[Opening MATERIAL PROVIDED section]
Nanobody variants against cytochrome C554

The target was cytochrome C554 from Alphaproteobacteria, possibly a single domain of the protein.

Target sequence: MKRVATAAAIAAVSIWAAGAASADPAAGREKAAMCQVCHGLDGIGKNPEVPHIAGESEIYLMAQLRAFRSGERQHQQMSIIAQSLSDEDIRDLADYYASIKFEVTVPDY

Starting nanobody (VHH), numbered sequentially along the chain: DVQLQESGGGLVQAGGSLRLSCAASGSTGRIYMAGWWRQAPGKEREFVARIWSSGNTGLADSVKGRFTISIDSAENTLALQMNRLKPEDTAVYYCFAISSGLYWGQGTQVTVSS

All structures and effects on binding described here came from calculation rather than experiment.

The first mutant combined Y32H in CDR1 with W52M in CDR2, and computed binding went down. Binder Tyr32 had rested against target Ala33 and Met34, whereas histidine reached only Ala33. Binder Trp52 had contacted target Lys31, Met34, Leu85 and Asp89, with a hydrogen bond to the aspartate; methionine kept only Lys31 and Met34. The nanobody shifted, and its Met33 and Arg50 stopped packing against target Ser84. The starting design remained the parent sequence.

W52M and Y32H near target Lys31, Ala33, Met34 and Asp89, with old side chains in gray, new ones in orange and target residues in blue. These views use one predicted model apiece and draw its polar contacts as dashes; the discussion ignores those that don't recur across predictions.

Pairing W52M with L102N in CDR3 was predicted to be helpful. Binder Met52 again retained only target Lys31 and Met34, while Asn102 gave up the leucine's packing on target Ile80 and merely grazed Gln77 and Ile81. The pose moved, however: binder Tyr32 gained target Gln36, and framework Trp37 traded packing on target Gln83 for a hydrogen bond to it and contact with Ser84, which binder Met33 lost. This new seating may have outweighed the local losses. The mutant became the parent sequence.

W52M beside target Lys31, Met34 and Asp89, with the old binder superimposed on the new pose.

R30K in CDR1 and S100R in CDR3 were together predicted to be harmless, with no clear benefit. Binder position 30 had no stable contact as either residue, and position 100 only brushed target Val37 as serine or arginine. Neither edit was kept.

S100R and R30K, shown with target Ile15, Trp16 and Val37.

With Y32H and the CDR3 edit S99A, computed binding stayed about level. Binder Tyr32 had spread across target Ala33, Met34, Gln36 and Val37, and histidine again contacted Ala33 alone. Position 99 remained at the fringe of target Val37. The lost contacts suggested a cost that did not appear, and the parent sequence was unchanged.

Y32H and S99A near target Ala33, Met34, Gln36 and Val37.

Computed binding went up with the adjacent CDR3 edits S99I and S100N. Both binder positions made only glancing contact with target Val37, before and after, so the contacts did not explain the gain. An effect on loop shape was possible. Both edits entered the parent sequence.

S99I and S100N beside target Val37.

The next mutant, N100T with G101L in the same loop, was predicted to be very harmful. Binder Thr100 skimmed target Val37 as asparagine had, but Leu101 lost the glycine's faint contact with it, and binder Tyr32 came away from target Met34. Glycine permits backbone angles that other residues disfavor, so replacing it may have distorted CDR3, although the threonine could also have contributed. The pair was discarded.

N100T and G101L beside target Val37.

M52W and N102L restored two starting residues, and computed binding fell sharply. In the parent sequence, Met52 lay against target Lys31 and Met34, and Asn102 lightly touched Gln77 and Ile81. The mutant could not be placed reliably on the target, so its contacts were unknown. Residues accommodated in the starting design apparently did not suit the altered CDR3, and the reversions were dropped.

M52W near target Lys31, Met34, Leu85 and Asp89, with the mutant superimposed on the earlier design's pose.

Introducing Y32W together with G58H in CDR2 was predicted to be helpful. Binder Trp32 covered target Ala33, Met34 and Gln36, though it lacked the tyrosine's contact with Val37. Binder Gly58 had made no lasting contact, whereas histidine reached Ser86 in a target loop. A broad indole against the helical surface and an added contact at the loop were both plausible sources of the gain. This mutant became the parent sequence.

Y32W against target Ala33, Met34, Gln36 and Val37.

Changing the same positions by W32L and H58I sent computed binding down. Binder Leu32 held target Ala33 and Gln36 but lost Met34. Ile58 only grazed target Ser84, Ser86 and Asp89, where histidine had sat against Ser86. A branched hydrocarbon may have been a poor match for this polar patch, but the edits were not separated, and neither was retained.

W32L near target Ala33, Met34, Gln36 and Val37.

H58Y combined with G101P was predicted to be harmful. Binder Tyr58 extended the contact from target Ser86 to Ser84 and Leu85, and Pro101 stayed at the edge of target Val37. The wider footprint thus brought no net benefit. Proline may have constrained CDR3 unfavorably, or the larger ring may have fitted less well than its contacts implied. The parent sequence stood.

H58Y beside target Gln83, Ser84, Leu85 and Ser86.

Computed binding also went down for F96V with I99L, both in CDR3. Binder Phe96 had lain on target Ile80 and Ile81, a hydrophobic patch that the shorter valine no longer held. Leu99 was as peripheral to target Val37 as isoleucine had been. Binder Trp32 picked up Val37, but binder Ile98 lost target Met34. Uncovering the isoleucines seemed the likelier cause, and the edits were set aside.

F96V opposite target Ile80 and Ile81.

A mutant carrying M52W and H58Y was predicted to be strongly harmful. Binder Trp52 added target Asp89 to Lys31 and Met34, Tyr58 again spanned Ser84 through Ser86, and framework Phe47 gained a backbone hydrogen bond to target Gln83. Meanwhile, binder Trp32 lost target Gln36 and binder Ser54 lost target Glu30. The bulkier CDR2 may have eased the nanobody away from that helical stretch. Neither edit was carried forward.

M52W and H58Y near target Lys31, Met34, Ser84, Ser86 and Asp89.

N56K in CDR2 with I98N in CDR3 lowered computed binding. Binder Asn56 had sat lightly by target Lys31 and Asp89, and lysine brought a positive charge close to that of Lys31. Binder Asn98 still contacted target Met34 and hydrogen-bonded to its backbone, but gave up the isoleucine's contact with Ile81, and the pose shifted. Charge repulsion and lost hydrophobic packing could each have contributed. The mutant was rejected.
[Closing MATERIAL PROVIDED section]
> _WHAT IS BEING ASKED_:
Transcribe the listing above exactly, including every line.

> _RESULT_:
Nanobody variants against cytochrome C554

The target was cytochrome C554 from Alphaproteobacteria, possibly a single domain of the protein.

Target sequence: MKRVATAAAIAAVSIWAAGAASADPAAGREKAAMCQVCHGLDGIGKNPEVPHIAGESEIYLMAQLRAFRSGERQHQQMSIIAQSLSDEDIRDLADYYASIKFEVTVPDY

Starting nanobody (VHH), numbered sequentially along the chain: DVQLQESGGGLVQAGGSLRLSCAASGSTGRIYMAGWWRQAPGKEREFVARIWSSGNTGLADSVKGRFTISIDSAENTLALQMNRLKPEDTAVYYCFAISSGLYWGQGTQVTVSS

All structures and effects on binding described here came from calculation rather than experiment.

The first mutant combined Y32H in CDR1 with W52M in CDR2, and computed binding went down. Binder Tyr32 had rested against target Ala33 and Met34, whereas histidine reached only Ala33. Binder Trp52 had contacted target Lys31, Met34, Leu85 and Asp89, with a hydrogen bond to the aspartate; methionine kept only Lys31 and Met34. The nanobody shifted, and its Met33 and Arg50 stopped packing against target Ser84. The starting design remained the parent sequence.

W52M and Y32H near target Lys31, Ala33, Met34 and Asp89, with old side chains in gray, new ones in orange and target residues in blue. These views use one predicted model apiece and draw its polar contacts as dashes; the discussion ignores those that don't recur across predictions.

Pairing W52M with L102N in CDR3 was predicted to be helpful. Binder Met52 again retained only target Lys31 and Met34, while Asn102 gave up the leucine's packing on target Ile80 and merely grazed Gln77 and Ile81. The pose moved, however: binder Tyr32 gained target Gln36, and framework Trp37 traded packing on target Gln83 for a hydrogen bond to it and contact with Ser84, which binder Met33 lost. This new seating may have outweighed the local losses. The mutant became the parent sequence.

W52M beside target Lys31, Met34 and Asp89, with the old binder superimposed on the new pose.

R30K in CDR1 and S100R in CDR3 were together predicted to be harmless, with no clear benefit. Binder position 30 had no stable contact as either residue, and position 100 only brushed target Val37 as serine or arginine. Neither edit was kept.

S100R and R30K, shown with target Ile15, Trp16 and Val37.

With Y32H and the CDR3 edit S99A, computed binding stayed about level. Binder Tyr32 had spread across target Ala33, Met34, Gln36 and Val37, and histidine again contacted Ala33 alone. Position 99 remained at the fringe of target Val37. The lost contacts suggested a cost that did not appear, and the parent sequence was unchanged.

Y32H and S99A near target Ala33, Met34, Gln36 and Val37.

Computed binding went up with the adjacent CDR3 edits S99I and S100N. Both binder positions made only glancing contact with target Val37, before and after, so the contacts did not explain the gain. An effect on loop shape was possible. Both edits entered the parent sequence.

S99I and S100N beside target Val37.

The next mutant, N100T with G101L in the same loop, was predicted to be very harmful. Binder Thr100 skimmed target Val37 as asparagine had, but Leu101 lost the glycine's faint contact with it, and binder Tyr32 came away from target Met34. Glycine permits backbone angles that other residues disfavor, so replacing it may have distorted CDR3, although the threonine could also have contributed. The pair was discarded.

N100T and G101L beside target Val37.

M52W and N102L restored two starting residues, and computed binding fell sharply. In the parent sequence, Met52 lay against target Lys31 and Met34, and Asn102 lightly touched Gln77 and Ile81. The mutant could not be placed reliably on the target, so its contacts were unknown. Residues accommodated in the starting design apparently did not suit the altered CDR3, and the reversions were dropped.

M52W near target Lys31, Met34, Leu85 and Asp89, with the mutant superimposed on the earlier design's pose.

Introducing Y32W together with G58H in CDR2 was predicted to be helpful. Binder Trp32 covered target Ala33, Met34 and Gln36, though it lacked the tyrosine's contact with Val37. Binder Gly58 had made no lasting contact, whereas histidine reached Ser86 in a target loop. A broad indole against the helical surface and an added contact at the loop were both plausible sources of the gain. This mutant became the parent sequence.

Y32W against target Ala33, Met34, Gln36 and Val37.

Changing the same positions by W32L and H58I sent computed binding down. Binder Leu32 held target Ala33 and Gln36 but lost Met34. Ile58 only grazed target Ser84, Ser86 and Asp89, where histidine had sat against Ser86. A branched hydrocarbon may have been a poor match for this polar patch, but the edits were not separated, and neither was retained.

W32L near target Ala33, Met34, Gln36 and Val37.

H58Y combined with G101P was predicted to be harmful. Binder Tyr58 extended the contact from target Ser86 to Ser84 and Leu85, and Pro101 stayed at the edge of target Val37. The wider footprint thus brought no net benefit. Proline may have constrained CDR3 unfavorably, or the larger ring may have fitted less well than its contacts implied. The parent sequence stood.

H58Y beside target Gln83, Ser84, Leu85 and Ser86.

Computed binding also went down for F96V with I99L, both in CDR3. Binder Phe96 had lain on target Ile80 and Ile81, a hydrophobic patch that the shorter valine no longer held. Leu99 was as peripheral to target Val37 as isoleucine had been. Binder Trp32 picked up Val37, but binder Ile98 lost target Met34. Uncovering the isoleucines seemed the likelier cause, and the edits were set aside.

F96V opposite target Ile80 and Ile81.

A mutant carrying M52W and H58Y was predicted to be strongly harmful. Binder Trp52 added target Asp89 to Lys31 and Met34, Tyr58 again spanned Ser84 through Ser86, and framework Phe47 gained a backbone hydrogen bond to target Gln83. Meanwhile, binder Trp32 lost target Gln36 and binder Ser54 lost target Glu30. The bulkier CDR2 may have eased the nanobody away from that helical stretch. Neither edit was carried forward.

M52W and H58Y near target Lys31, Met34, Ser84, Ser86 and Asp89.

N56K in CDR2 with I98N in CDR3 lowered computed binding. Binder Asn56 had sat lightly by target Lys31 and Asp89, and lysine brought a positive charge close to that of Lys31. Binder Asn98 still contacted target Met34 and hydrogen-bonded to its backbone, but gave up the isoleucine's contact with Ile81, and the pose shifted. Charge repulsion and lost hydrophobic packing could each have contributed. The mutant was rejected.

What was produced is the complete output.